## What to produce:
Please restate each entry word for word and leave the pictures out.

### Material for the task

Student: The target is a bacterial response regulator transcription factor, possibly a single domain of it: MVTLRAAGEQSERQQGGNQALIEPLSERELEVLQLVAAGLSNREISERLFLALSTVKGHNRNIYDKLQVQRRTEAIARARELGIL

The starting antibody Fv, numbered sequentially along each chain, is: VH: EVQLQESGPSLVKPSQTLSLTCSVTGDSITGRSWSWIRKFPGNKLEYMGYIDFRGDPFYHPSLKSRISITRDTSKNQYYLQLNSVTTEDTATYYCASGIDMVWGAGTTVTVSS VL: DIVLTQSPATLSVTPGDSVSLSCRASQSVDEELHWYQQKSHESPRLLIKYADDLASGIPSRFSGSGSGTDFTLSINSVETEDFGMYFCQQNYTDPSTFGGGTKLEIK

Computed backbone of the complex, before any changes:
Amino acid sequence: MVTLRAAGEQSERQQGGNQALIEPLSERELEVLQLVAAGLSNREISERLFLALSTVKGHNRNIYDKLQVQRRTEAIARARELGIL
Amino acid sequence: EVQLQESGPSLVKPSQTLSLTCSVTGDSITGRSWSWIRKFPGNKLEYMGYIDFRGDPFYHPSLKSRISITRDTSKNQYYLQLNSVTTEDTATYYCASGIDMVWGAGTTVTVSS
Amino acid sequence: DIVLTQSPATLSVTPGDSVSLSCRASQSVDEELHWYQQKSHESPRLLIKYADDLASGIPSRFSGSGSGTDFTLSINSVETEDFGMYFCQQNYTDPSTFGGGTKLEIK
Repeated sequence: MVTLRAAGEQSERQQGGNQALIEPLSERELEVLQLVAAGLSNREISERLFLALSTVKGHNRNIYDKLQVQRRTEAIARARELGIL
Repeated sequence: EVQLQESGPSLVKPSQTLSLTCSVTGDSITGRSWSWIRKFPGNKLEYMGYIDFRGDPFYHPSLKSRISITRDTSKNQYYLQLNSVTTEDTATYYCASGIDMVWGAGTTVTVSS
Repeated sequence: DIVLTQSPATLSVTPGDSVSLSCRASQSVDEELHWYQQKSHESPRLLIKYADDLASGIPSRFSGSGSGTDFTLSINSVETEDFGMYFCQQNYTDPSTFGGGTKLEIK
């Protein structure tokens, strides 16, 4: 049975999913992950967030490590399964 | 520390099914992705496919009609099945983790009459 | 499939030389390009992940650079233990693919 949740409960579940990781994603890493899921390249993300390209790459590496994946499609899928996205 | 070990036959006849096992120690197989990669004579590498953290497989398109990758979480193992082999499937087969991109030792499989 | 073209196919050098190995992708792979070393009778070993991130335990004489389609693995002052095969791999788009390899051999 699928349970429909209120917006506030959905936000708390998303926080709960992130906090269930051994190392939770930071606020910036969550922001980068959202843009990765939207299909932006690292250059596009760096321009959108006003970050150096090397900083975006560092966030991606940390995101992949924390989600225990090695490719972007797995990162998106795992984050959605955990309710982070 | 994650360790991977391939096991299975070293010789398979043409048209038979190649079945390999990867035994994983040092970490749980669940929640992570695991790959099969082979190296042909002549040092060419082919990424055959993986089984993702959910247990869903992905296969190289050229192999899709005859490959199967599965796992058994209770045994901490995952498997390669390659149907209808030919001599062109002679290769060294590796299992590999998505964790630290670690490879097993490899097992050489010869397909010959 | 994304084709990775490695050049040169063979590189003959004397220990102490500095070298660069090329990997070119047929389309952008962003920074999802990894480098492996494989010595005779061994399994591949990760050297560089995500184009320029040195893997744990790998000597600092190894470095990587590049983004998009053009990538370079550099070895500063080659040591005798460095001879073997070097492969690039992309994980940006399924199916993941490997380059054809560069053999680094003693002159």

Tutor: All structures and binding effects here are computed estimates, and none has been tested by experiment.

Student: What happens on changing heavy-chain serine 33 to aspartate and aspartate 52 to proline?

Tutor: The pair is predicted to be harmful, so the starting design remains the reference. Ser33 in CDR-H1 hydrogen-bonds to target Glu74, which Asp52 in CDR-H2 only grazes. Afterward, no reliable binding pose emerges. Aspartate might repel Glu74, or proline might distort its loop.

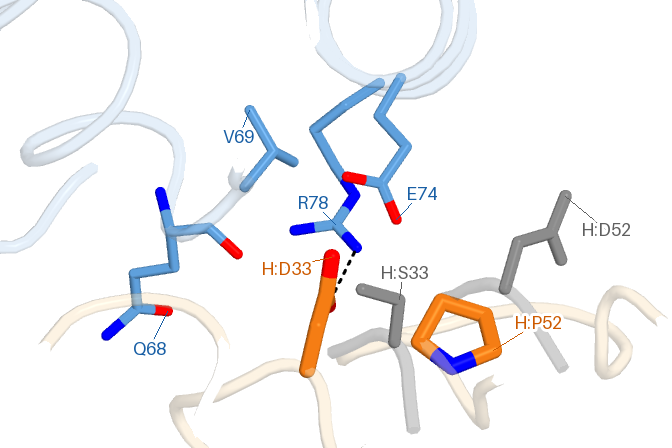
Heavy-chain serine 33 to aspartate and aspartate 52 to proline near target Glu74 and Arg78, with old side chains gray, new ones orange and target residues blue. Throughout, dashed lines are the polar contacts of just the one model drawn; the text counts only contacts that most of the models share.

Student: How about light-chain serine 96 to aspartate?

######

## Exercise output:
Student: The target is a bacterial response regulator transcription factor, possibly a single domain of it: MVTLRAAGEQSERQQGGNQALIEPLSERELEVLQLVAAGLSNREISERLFLALSTVKGHNRNIYDKLQVQRRTEAIARARELGIL

The starting antibody Fv, numbered sequentially along each chain, is: VH: EVQLQESGPSLVKPSQTLSLTCSVTGDSITGRSWSWIRKFPGNKLEYMGYIDFRGDPFYHPSLKSRISITRDTSKNQYYLQLNSVTTEDTATYYCASGIDMVWGAGTTVTVSS VL: DIVLTQSPATLSVTPGDSVSLSCRASQSVDEELHWYQQKSHESPRLLIKYADDLASGIPSRFSGSGSGTDFTLSINSVETEDFGMYFCQQNYTDPSTFGGGTKLEIK

Computed backbone of the complex, before any changes:
Amino acid sequence: MVTLRAAGEQSERQQGGNQALIEPLSERELEVLQLVAAGLSNREISERLFLALSTVKGHNRNIYDKLQVQRRTEAIARARELGIL
Amino acid sequence: EVQLQESGPSLVKPSQTLSLTCSVTGDSITGRSWSWIRKFPGNKLEYMGYIDFRGDPFYHPSLKSRISITRDTSKNQYYLQLNSVTTEDTATYYCASGIDMVWGAGTTVTVSS
Amino acid sequence: DIVLTQSPATLSVTPGDSVSLSCRASQSVDEELHWYQQKSHESPRLLIKYADDLASGIPSRFSGSGSGTDFTLSINSVETEDFGMYFCQQNYTDPSTFGGGTKLEIK
Repeated sequence: MVTLRAAGEQSERQQGGNQALIEPLSERELEVLQLVAAGLSNREISERLFLALSTVKGHNRNIYDKLQVQRRTEAIARARELGIL
Repeated sequence: EVQLQESGPSLVKPSQTLSLTCSVTGDSITGRSWSWIRKFPGNKLEYMGYIDFRGDPFYHPSLKSRISITRDTSKNQYYLQLNSVTTEDTATYYCASGIDMVWGAGTTVTVSS
Repeated sequence: DIVLTQSPATLSVTPGDSVSLSCRASQSVDEELHWYQQKSHESPRLLIKYADDLASGIPSRFSGSGSGTDFTLSINSVETEDFGMYFCQQNYTDPSTFGGGTKLEIK
């Protein structure tokens, strides 16, 4: 049975999913992950967030490590399964 | 520390099914992705496919009609099945983790009459 | 499939030389390009992940650079233990693919 949740409960579940990781994603890493899921390249993300390209790459590496994946499609899928996205 | 070990036959006849096992120690197989990669004579590498953290497989398109990758979480193992082999499937087969991109030792499989 | 073209196919050098190995992708792979070393009778070993991130335990004489389609693995002052095969791999788009390899051999 699928349970429909209120917006506030959905936000708390998303926080709960992130906090269930051994190392939770930071606020910036969550922001980068959202843009990765939207299909932006690292250059596009760096321009959108006003970050150096090397900083975006560092966030991606940390995101992949924390989600225990090695490719972007797995990162998106795992984050959605955990309710982070 | 994650360790991977391939096991299975070293010789398979043409048209038979190649079945390999990867035994994983040092970490749980669940929640992570695991790959099969082979190296042909002549040092060419082919990424055959993986089984993702959910247990869903992905296969190289050229192999899709005859490959199967599965796992058994209770045994901490995952498997390669390659149907209808030919001599062109002679290769060294590796299992590999998505964790630290670690490879097993490899097992050489010869397909010959 | 994304084709990775490695050049040169063979590189003959004397220990102490500095070298660069090329990997070119047929389309952008962003920074999802990894480098492996494989010595005779061994399994591949990760050297560089995500184009320029040195893997744990790998000597600092190894470095990587590049983004998009053009990538370079550099070895500063080659040591005798460095001879073997070097492969690039992309994980940006399924199916993941490997380059054809560069053999680094003693002159």

Tutor: All structures and binding effects here are computed estimates, and none has been tested by experiment.

Student: What happens on changing heavy-chain serine 33 to aspartate and aspartate 52 to proline?

Tutor: The pair is predicted to be harmful, so the starting design remains the reference. Ser33 in CDR-H1 hydrogen-bonds to target Glu74, which Asp52 in CDR-H2 only grazes. Afterward, no reliable binding pose emerges. Aspartate might repel Glu74, or proline might distort its loop.

Heavy-chain serine 33 to aspartate and aspartate 52 to proline near target Glu74 and Arg78, with old side chains gray, new ones orange and target residues blue. Throughout, dashed lines are the polar contacts of just the one model drawn; the text counts only contacts that most of the models share.

Student: How about light-chain serine 96 to aspartate?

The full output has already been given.